- Exercise description -
Copy the lines exactly. Begin at the first line of the data and stop after the line with "The starting design".

- Input data -
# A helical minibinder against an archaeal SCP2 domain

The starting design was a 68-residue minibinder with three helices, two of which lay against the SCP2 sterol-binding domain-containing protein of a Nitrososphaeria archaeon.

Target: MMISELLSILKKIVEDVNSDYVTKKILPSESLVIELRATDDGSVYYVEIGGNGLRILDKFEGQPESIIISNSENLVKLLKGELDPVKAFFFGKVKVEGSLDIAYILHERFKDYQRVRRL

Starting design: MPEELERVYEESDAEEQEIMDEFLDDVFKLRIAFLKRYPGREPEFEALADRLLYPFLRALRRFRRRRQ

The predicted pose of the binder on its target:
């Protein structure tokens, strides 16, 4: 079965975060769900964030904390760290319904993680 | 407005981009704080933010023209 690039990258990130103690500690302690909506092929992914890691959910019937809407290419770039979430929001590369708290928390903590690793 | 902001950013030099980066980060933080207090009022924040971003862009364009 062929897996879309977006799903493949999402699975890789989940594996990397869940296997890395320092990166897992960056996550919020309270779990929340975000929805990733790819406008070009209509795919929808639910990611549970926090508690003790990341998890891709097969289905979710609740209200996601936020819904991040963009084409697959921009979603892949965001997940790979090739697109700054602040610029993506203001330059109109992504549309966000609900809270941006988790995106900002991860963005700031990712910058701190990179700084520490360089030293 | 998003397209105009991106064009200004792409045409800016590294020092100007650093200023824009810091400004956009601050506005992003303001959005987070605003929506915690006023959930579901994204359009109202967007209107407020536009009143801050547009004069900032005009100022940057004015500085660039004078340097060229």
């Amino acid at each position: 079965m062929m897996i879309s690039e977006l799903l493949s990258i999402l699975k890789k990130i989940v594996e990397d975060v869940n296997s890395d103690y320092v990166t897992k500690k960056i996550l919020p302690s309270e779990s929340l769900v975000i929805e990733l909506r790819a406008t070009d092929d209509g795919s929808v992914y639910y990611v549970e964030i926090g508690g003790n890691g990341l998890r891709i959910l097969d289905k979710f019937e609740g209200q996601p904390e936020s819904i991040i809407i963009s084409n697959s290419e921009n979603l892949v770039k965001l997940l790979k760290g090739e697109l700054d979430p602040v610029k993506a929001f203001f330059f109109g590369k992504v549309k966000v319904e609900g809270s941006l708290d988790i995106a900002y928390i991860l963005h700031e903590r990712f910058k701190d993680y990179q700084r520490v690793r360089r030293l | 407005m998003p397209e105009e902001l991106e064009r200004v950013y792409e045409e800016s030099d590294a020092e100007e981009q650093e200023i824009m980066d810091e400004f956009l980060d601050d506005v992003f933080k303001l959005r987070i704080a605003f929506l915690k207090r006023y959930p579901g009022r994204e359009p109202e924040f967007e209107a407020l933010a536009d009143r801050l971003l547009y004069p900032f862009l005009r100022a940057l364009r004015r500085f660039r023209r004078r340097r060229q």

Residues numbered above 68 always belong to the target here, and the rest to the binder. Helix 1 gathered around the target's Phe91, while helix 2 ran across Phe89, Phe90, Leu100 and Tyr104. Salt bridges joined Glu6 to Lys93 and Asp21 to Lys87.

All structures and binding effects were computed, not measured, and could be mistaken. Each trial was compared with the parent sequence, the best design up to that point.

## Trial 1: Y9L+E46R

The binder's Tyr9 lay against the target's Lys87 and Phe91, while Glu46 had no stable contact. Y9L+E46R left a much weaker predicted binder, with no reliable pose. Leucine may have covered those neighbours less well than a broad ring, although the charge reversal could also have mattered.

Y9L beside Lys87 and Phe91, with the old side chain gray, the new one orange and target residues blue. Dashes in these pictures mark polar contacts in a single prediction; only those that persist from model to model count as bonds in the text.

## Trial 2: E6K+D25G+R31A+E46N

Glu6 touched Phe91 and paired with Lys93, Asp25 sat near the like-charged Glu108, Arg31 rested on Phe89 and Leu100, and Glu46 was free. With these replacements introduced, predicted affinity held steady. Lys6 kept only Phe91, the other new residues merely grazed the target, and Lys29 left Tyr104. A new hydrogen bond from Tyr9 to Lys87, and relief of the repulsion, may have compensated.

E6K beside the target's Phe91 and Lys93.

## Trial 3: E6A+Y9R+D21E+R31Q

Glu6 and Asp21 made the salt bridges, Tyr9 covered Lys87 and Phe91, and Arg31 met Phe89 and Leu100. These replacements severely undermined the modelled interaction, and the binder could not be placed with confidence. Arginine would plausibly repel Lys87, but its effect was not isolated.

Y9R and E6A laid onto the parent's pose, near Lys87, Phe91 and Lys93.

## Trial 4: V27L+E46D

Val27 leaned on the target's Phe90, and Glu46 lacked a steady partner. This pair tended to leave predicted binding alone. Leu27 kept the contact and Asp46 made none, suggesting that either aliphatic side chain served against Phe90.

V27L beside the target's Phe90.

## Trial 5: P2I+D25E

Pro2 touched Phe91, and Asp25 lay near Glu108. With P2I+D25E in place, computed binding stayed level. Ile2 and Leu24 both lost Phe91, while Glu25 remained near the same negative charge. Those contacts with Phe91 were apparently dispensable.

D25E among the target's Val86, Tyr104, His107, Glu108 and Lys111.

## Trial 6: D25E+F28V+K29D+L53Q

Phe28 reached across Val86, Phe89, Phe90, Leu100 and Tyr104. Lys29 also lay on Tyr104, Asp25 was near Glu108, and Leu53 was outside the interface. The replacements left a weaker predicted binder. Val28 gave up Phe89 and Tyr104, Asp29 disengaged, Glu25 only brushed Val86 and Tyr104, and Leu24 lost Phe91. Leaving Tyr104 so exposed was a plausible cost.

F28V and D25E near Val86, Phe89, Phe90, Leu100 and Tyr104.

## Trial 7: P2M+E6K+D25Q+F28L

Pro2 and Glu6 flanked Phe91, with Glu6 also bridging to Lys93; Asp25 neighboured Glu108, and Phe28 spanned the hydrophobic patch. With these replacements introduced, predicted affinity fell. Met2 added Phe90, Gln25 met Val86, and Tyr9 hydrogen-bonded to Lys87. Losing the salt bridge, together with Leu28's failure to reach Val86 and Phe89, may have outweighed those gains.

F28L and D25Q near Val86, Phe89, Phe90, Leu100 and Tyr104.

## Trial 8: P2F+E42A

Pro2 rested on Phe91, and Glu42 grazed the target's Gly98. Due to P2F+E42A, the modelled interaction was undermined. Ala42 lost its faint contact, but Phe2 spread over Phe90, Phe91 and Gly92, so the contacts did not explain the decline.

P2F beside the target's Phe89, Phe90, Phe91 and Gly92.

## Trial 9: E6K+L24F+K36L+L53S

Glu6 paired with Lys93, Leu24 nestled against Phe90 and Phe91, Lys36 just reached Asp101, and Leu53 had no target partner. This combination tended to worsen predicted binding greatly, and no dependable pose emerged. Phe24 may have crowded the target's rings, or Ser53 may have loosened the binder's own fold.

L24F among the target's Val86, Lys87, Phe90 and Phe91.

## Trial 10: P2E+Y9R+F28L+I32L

- Your solution -
# A helical minibinder against an archaeal SCP2 domain

The starting design was a 68-residue minibinder with three helices, two of which lay against the SCP2 sterol-binding domain-containing protein of a Nitrososphaeria archaeon.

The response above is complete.